OmniOpti is the company that is performing optimization of delivery vehicles routes and they wanted to examine the possibility of applying HPC to optimize the route of delivery vehicles and examine the cost-effectiveness of the whole process. Our solution adds another dimension to the route optimization problem - using more and better alternative routes. This provides the users with more choices to choose from and consequently achieve big savings.
Route optimization is a process with high computational costs, so it is a perfect match for HPC. Higher computer power leads to less costs.
We can optimize all kinds of distribution operations, mobility services and other logistic operations, but currently focusing on road transport.
Apart from decreasing fuel usage we may also reduce congestions. Our solution can be used for improving centralized traffic management solutions, which will be especially useful for autonomous vehicles. This centralized traffic management system is not yet an off-the-shelf solution, but needs some additional research and development, possibly with several partners.

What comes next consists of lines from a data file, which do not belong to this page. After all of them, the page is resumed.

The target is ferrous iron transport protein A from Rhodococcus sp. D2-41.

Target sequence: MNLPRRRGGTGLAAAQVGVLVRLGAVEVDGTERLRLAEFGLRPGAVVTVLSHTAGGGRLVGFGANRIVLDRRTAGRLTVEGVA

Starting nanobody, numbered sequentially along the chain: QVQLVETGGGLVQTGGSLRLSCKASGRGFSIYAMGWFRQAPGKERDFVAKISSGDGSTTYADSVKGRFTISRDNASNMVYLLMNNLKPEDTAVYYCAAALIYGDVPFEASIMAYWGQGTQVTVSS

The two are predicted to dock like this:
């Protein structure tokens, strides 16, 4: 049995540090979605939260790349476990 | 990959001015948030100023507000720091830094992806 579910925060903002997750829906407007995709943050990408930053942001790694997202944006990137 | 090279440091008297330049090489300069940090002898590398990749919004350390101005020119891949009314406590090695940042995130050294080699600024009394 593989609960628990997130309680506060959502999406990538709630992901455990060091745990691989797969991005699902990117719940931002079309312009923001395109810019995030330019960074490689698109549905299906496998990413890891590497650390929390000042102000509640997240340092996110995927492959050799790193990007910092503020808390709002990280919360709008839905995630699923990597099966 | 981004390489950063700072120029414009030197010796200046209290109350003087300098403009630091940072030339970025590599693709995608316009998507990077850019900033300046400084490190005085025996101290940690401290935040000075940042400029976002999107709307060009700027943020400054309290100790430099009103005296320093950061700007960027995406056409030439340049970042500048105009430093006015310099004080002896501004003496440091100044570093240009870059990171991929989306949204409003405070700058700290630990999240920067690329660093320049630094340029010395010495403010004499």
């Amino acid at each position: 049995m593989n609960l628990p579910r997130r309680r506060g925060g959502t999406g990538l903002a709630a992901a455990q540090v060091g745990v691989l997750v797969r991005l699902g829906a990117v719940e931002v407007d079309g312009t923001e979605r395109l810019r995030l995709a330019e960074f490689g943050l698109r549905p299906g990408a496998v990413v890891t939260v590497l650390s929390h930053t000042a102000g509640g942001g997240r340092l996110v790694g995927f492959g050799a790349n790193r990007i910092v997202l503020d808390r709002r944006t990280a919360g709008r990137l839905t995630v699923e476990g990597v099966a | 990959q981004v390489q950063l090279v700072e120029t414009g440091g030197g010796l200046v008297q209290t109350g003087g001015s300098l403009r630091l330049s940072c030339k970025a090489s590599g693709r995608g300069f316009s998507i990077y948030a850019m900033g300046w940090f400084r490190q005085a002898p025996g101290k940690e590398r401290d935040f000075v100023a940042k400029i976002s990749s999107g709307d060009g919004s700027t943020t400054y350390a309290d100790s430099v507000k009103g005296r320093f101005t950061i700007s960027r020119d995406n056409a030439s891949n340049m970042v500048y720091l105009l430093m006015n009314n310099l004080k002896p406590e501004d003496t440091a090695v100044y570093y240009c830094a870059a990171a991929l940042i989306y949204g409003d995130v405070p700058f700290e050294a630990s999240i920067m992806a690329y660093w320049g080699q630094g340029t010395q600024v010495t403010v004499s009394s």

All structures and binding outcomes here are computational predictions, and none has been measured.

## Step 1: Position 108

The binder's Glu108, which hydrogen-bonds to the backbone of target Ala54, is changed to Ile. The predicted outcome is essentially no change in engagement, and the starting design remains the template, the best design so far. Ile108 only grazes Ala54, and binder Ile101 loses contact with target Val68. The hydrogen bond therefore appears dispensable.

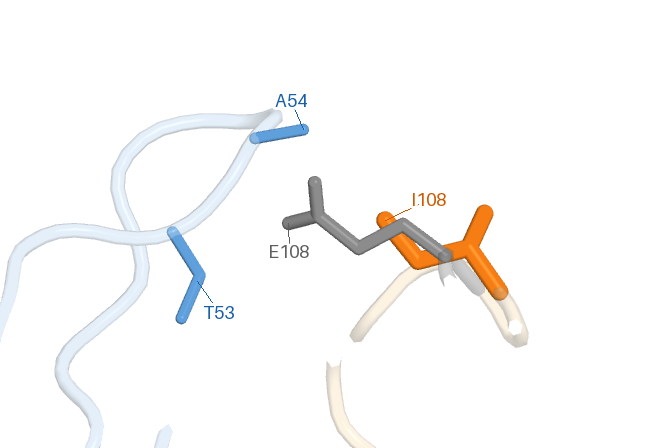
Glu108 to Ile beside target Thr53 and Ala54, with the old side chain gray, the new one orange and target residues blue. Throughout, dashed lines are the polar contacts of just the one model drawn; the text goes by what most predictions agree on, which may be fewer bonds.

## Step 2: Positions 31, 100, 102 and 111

University’s goal was to investigate the possibility of HPC usage for route optimization problem solving. Our goal was to investigate the possibility of HPC usage for route optimization problem solving. The chosen approach is to convert existing route optimization algorithm, written sequentially in Java, to parallel Python code. For that, existing solutions were chosen.
For achieving the goals defined above, their team has spent approximately 20 man-days on research and 20 man-days on implementation of described solutions. Approximately 75% of the total problem is solved.
After HPC testing is performed, OmniOpti will need to evaluate profitability of HPC usage for route optimization problem solving.